BEGIN Information shown
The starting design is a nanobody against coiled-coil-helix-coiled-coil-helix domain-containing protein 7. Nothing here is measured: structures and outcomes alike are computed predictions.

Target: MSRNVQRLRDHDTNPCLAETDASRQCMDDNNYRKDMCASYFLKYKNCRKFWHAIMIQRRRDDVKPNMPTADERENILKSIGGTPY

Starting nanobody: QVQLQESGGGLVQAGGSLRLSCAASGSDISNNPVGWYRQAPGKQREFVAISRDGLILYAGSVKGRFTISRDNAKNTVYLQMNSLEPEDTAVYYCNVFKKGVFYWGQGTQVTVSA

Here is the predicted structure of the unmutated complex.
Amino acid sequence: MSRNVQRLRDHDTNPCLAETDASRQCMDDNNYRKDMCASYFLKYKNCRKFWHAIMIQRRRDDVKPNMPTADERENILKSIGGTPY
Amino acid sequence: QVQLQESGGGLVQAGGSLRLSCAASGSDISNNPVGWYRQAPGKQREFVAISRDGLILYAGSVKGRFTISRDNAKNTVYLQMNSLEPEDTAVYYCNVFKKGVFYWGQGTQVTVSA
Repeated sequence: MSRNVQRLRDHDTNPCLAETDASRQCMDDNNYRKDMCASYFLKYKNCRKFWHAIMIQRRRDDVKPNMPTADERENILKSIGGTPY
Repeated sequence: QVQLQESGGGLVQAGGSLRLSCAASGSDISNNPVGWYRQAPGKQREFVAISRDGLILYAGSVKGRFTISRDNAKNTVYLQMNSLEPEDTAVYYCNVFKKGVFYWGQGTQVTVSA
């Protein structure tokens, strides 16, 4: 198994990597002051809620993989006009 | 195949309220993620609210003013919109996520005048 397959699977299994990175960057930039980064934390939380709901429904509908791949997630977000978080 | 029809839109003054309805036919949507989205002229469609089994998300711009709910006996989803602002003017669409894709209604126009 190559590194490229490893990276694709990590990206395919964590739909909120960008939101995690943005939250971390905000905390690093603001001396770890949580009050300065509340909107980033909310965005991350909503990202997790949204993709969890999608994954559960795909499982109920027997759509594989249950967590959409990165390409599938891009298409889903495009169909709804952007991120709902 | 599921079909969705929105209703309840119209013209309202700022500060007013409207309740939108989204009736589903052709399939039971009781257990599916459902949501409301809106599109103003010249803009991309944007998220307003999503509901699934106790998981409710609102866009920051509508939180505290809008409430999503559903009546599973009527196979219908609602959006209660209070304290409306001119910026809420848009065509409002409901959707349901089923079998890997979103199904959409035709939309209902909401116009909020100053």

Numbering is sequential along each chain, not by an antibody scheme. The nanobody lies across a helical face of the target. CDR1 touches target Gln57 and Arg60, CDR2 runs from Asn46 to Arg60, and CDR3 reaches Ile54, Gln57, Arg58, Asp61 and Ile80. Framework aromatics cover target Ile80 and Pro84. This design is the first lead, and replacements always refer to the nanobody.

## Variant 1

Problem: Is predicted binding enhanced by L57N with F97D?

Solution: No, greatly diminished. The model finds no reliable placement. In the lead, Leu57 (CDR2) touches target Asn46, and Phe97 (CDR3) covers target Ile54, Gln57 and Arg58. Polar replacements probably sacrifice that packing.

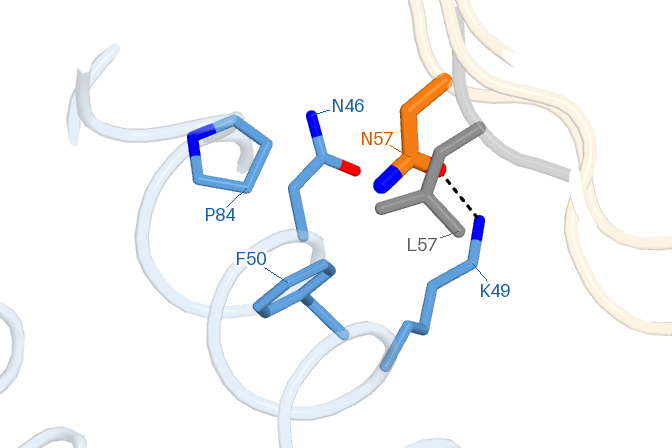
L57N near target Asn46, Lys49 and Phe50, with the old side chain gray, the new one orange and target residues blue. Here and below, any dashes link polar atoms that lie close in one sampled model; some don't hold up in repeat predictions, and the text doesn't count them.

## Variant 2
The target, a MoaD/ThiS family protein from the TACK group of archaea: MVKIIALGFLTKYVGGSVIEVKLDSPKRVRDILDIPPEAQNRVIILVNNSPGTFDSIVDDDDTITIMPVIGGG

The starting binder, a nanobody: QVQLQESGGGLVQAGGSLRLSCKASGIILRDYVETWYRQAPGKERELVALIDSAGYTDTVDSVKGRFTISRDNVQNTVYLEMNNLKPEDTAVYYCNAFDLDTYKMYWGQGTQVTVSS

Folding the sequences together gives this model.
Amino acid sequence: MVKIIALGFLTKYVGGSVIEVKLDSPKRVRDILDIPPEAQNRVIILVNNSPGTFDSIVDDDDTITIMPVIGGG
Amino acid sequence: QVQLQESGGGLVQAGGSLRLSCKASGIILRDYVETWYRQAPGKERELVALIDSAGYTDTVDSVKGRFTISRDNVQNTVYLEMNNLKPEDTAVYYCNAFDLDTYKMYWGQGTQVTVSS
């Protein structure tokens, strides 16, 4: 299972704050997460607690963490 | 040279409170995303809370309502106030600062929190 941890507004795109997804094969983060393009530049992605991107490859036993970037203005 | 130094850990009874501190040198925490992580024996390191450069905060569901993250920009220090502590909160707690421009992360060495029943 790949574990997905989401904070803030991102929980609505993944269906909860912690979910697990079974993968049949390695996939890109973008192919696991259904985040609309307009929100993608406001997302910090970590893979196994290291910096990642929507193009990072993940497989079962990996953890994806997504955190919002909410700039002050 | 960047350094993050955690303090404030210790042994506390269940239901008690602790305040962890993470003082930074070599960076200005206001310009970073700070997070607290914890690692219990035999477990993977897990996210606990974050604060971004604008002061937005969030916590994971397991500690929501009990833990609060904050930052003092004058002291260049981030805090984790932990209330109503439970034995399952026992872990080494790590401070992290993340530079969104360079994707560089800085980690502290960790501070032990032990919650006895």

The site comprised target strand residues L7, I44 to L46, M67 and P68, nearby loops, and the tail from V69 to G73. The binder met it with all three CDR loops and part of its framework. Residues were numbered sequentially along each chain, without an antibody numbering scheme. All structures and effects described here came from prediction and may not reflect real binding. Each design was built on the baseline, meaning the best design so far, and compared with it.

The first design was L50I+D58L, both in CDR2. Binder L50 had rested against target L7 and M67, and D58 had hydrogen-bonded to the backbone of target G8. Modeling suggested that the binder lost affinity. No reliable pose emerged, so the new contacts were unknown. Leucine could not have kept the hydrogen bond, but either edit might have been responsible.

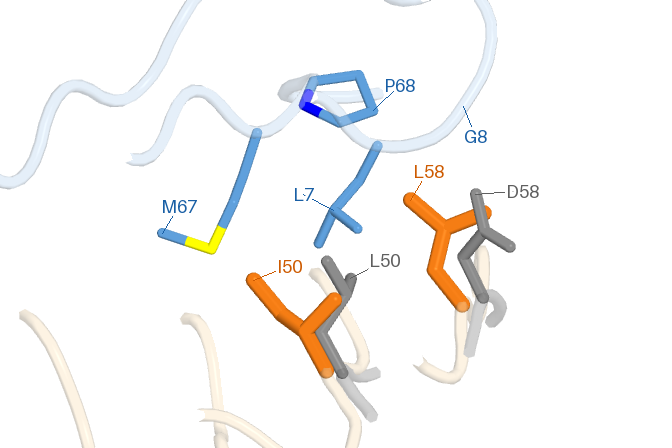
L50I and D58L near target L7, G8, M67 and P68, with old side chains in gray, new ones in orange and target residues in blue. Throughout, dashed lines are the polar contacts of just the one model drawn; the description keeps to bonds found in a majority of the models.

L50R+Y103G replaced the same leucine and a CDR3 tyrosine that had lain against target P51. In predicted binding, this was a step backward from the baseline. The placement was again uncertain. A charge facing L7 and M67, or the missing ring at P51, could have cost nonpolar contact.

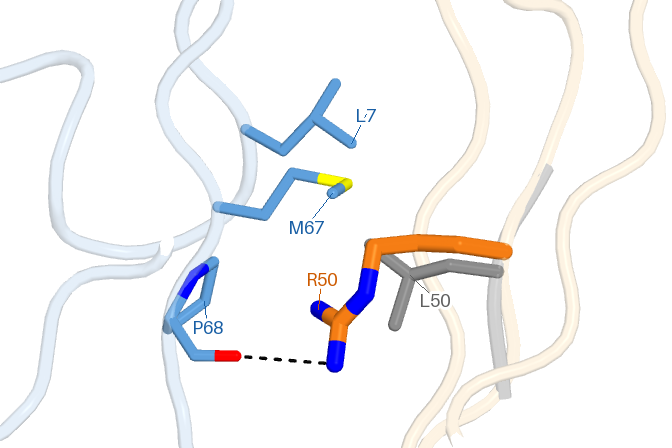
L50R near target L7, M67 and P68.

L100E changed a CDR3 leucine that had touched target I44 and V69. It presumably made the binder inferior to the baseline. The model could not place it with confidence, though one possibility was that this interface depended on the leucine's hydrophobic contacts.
END Information shown
• Assignment
Within the entries, find all lines holding "structures" and copy each one.

• Written answer
The starting design is a nanobody against coiled-coil-helix-coiled-coil-helix domain-containing protein 7. Nothing here is measured: structures and outcomes alike are computed predictions.
The site comprised target strand residues L7, I44 to L46, M67 and P68, nearby loops, and the tail from V69 to G73. The binder met it with all three CDR loops and part of its framework. Residues were numbered sequentially along each chain, without an antibody numbering scheme. All structures and effects described here came from prediction and may not reflect real binding. Each design was built on the baseline, meaning the best design so far, and compared with it.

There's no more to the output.